The Supreme Court will be handing down another major affirmative action decision: yesterday the Court announced that it had granted certiorari in Schuette v. Coalition to Defend Affirmative Action

That’s the official title of the case which arose from Proposition 2, a ballot intiative in which a thumping  58% of  Michigan's voters approved an amendment to their state’s constitution banning the use of racial preferences in admissions to the state’s public colleges and universities.  In plain English, the state was now prohibited from using any form of racial classification in considering applicants to its public institutions.  That is racial discrimination, inconsistent with the equal protection clause of the 14th amendment to the US Constitution.  NAS, of course, along with our Michigan affiliate, actively supported Proposition 2, consistent with our unchanging opposition to group preferences of any kind.

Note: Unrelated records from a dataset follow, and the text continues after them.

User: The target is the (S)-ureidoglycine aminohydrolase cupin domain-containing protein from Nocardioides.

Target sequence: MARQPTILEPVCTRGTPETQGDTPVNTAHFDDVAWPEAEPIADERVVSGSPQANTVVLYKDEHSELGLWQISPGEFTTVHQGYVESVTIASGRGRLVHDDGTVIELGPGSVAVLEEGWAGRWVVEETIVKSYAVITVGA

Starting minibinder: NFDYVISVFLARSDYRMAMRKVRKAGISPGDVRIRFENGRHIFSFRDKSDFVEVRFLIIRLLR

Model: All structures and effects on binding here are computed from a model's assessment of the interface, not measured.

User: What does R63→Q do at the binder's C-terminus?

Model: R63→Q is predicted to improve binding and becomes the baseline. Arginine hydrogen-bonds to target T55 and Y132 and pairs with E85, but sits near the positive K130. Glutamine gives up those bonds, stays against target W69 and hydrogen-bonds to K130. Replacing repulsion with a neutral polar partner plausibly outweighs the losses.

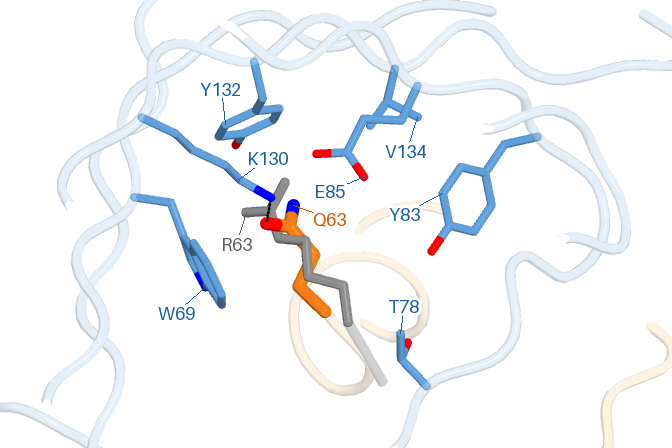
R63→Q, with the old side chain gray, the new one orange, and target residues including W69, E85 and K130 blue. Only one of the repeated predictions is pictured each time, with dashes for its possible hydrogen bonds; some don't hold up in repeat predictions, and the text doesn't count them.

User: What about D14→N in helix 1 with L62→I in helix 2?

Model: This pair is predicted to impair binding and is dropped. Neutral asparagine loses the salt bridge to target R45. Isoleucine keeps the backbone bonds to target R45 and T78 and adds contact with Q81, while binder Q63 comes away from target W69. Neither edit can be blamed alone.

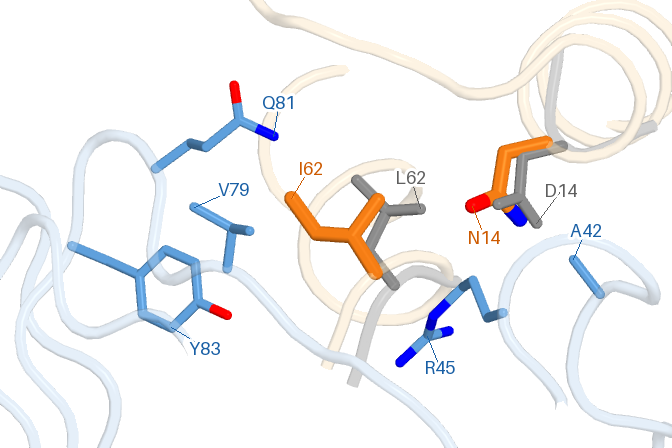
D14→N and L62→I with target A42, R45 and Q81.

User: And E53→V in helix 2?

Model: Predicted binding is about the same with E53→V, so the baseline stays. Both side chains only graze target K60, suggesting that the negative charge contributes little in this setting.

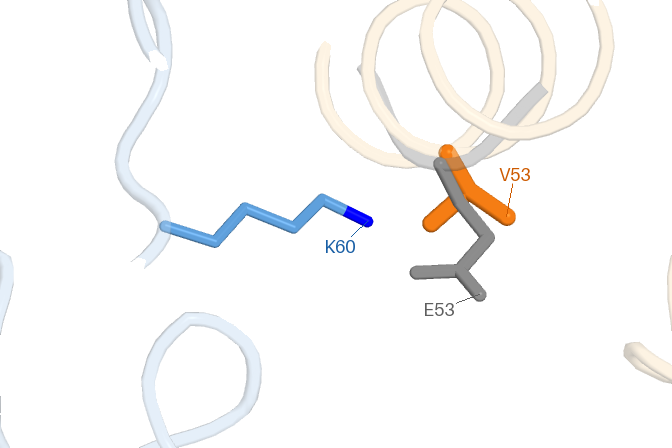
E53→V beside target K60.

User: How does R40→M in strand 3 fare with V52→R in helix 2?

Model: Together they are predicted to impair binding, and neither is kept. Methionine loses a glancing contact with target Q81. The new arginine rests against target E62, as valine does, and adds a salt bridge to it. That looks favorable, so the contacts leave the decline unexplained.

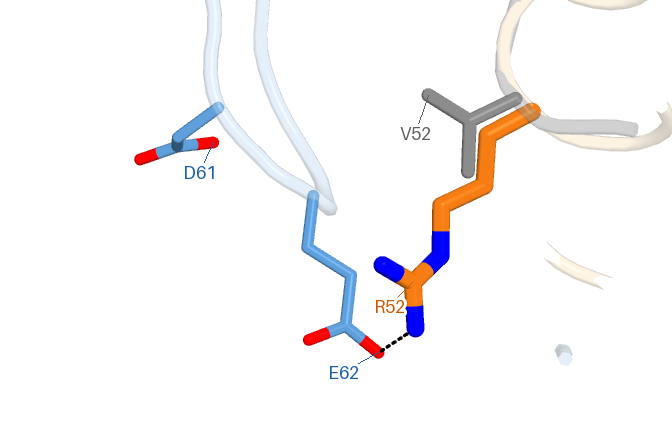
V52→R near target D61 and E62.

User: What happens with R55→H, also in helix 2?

The Sixth Circuit Court of Appeals read the US Constitution with strangely tinted lenses, however, and promptly overturned the initiative:  the 14th Amendment, you see, actually does not allow anyone to ban racial discrimination in this manner.  Yes that’s what the 8-7 majority ruled – the Constitution, in the name of fair and equal treatment, does not permit the prohibition of racial discrimination.  Really.  See comments here, here and here for some insightful analysis of this extraordinary verdict.

This news comes as the Court is already hearing arguments in Fisher v. Texas, another major case involving the use of racial preferences at the University of Texas, Austin.

The outcomes of these cases are anyone’s guess, and the Supreme Court has often defied the expectations of the best informed legal prognostications.  It seems safe to venture that the justices will divide closely, and could split 4-4 because of  Justice Elena Kagan’s recusal from both cases. 

Our hope of course, is for a straight reading of the 14th Amendment that simply prohibits the use of racial quotas, which the Court has thus far not been willing to do.  But the die has now been cast, so we’re about to find out.